Listening to CEO Nadella, it becomes clear that he's very passionate and knowledgeable about cloud computing. I don't detect a similar passion, let alone sense of urgency, when he talks about Windows. It's as if he's simply a caretaker for some legacy software, Windows, which is dead last in his list of priorities.
It was certainly dead last in his prepared remarks for the conference call. He waxed poetic for 1300 words on productivity software and cloud services before getting around to the More Personal Computing segment. He mentioned the 350 million monthly active devices running Windows 10, and once again touted its adoption rate as the fastest in history.
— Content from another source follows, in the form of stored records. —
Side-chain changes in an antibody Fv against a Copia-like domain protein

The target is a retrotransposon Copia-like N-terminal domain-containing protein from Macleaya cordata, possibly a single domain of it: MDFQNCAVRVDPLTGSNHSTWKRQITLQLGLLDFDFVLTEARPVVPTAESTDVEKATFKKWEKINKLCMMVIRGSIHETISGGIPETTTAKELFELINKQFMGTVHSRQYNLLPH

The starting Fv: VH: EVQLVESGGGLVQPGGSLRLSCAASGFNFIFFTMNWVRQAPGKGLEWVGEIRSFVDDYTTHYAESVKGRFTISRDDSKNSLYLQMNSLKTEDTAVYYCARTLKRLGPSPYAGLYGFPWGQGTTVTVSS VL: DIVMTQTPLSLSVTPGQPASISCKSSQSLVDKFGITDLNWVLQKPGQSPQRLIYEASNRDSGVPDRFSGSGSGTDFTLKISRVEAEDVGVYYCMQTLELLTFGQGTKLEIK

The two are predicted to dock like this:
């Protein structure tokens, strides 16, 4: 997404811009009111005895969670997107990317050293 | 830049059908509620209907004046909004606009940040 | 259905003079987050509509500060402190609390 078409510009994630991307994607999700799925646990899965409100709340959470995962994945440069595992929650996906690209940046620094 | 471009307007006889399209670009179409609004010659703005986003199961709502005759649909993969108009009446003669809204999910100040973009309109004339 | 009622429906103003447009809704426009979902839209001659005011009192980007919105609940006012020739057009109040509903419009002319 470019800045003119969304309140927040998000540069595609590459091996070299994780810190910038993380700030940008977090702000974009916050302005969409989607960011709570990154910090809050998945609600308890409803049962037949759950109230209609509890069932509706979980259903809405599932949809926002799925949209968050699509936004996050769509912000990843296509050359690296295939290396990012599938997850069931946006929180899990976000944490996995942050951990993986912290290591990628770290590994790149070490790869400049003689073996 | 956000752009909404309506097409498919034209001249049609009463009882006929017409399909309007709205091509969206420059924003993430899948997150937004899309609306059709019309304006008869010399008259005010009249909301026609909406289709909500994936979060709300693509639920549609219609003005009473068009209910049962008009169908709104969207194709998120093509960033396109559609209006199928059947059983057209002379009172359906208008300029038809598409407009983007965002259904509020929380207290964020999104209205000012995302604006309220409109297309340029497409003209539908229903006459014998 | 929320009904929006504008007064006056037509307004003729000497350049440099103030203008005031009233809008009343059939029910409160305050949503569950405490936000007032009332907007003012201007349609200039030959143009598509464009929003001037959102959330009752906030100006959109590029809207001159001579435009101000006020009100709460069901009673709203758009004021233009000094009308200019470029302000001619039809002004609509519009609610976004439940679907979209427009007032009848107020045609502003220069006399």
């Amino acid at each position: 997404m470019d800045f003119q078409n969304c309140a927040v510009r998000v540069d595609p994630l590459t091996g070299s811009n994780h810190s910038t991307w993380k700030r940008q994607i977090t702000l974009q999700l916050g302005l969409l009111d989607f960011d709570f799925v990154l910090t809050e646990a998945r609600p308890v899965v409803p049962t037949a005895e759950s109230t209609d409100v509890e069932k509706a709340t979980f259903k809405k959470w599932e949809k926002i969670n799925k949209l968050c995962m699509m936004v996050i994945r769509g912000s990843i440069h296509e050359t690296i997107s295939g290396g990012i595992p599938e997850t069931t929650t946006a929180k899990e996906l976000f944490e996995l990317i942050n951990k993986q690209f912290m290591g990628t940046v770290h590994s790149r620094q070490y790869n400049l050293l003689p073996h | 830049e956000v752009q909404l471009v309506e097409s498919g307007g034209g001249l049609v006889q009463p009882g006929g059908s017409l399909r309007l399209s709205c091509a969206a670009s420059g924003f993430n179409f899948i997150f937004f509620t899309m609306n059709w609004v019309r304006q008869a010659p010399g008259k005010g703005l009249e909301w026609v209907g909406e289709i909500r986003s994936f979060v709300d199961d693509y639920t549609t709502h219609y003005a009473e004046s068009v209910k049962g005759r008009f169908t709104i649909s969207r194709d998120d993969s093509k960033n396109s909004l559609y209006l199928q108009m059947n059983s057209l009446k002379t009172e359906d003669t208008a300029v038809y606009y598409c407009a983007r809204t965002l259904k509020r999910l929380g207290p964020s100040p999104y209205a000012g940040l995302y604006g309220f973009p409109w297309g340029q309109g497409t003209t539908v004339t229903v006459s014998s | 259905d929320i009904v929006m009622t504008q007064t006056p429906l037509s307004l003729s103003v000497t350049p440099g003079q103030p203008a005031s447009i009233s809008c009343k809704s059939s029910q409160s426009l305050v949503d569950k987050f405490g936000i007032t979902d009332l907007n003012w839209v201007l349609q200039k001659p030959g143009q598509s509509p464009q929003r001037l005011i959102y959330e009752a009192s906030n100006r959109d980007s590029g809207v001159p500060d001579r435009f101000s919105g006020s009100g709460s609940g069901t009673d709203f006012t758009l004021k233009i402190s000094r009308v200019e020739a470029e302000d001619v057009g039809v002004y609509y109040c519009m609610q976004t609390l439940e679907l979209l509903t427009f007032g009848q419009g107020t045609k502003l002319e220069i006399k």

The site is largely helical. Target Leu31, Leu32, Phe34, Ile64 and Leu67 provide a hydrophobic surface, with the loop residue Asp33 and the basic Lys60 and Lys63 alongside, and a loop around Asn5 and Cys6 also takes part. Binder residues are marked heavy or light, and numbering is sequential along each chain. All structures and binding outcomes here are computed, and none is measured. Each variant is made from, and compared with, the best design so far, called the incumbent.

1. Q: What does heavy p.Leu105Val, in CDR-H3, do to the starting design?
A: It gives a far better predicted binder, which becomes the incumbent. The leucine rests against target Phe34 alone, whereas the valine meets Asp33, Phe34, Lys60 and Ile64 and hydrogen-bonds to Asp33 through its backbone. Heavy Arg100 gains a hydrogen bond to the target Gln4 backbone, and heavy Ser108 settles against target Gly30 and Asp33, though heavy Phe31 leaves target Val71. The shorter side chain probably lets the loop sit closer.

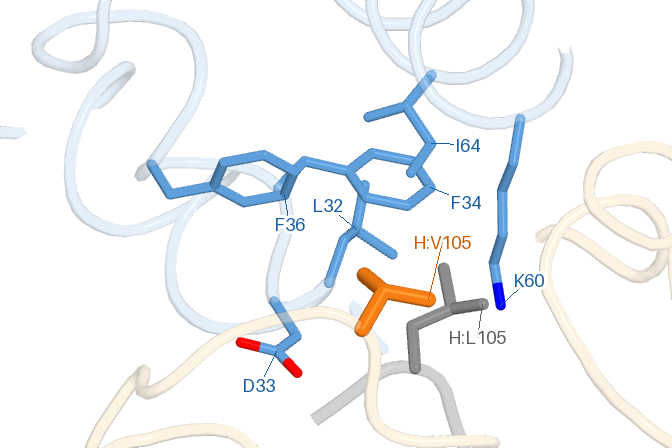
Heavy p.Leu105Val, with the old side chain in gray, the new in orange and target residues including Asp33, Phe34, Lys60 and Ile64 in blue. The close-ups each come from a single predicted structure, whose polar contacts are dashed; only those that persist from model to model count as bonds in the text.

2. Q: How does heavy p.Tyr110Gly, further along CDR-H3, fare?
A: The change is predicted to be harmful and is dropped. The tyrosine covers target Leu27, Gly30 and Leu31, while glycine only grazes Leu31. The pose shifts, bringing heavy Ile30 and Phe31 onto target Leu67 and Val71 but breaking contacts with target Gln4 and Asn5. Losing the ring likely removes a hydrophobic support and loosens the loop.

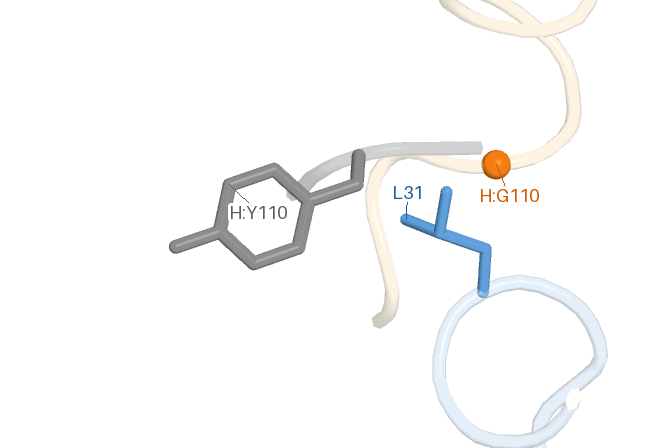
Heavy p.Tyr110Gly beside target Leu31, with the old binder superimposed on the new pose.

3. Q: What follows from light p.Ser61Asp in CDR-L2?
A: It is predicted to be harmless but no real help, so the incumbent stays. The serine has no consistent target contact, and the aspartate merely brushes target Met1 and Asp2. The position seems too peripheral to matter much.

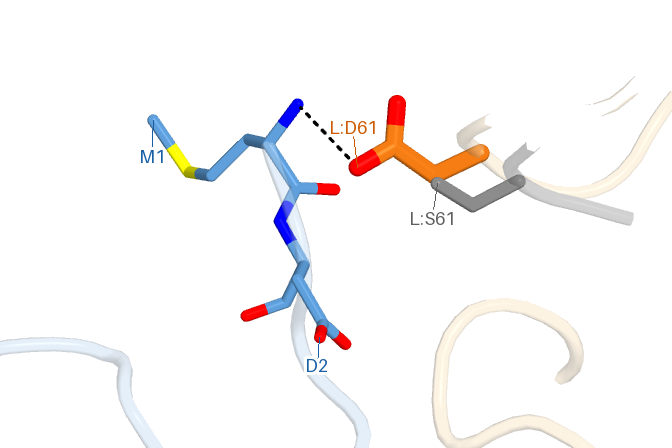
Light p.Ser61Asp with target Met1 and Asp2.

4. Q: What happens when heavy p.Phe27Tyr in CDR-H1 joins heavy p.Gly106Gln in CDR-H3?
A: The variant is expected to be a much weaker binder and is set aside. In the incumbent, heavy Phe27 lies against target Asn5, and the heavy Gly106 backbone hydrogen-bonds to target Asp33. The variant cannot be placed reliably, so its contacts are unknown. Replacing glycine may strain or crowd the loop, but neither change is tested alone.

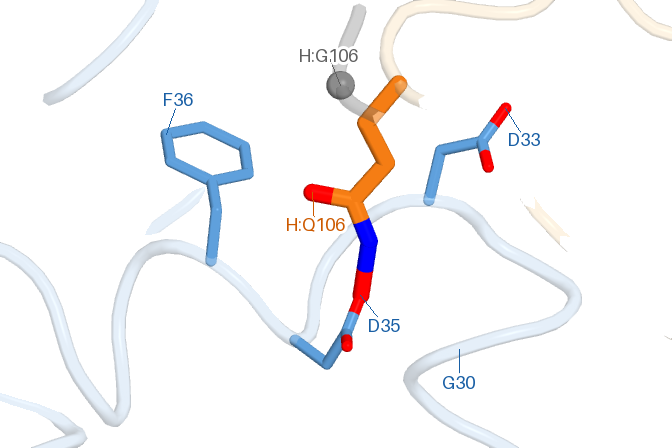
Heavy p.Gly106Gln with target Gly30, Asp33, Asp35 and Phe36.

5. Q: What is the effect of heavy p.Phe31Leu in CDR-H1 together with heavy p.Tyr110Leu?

He didn't acknowledge what Microsoft had acknowledged only last week, that Windows 10 would fail to reach its goal of 1 billion active devices.
More importantly, there was no real sense of urgency, either about Windows or about Windows phone. This, despite the continuing implosion of Windows phone revenue, down 71% y/y. Instead, there seems to be a sense of relief in putting the Nokia fiasco behind it. But absolutely no inkling of where Microsoft goes from here.
Nadella's statements also convey that enterprise is the chief focus for Windows 10 adoption going forward. Microsoft's Windows 10 strategy is to "deliver more value and innovation, particularly for enterprise customers." Microsoft expects to drive "increased adoption for Windows 10, particularly in the enterprise."
If this sounds familiar, this was exactly the same fall-back position that BlackBerry (NASDAQ:BBRY) tried to pursue with Blackberry 10 when it was clear that consumers were rejecting it. Of course, Microsoft has a much higher probability of success in the enterprise, but it still sounds uncomfortable as though the company is giving up on the consumer.
The emphasis on enterprise seems odd in light of the More Personal Computing (MPC) Segment results. OEM consumer licensing actually grew robustly at 27% y/y, indicating that new convertible PCs running Win10 are gaining some traction. And that's great, devices such as Surface Book and Surface Pro are probably the best solutions for mobile productivity available, and are far more useful than Apple's (NASDAQ:AAPL) aging notebooks. Surface revenue is up almost 9% y/y.
Overall, MPC revenue was down 4% y/y, dragged down by Windows Phone. As Microsoft has shed costs associated with the Nokia acquisition, MPC operating income has grown by almost 60% to $964 million. But this ignores the ongoing restructuring and impairment costs, which were $1.11 billion for the quarter, and booked under Corporate (negative) revenue. Obviously, if the costs associated with the Nokia restructuring had been booked under MPC, the story would have been different.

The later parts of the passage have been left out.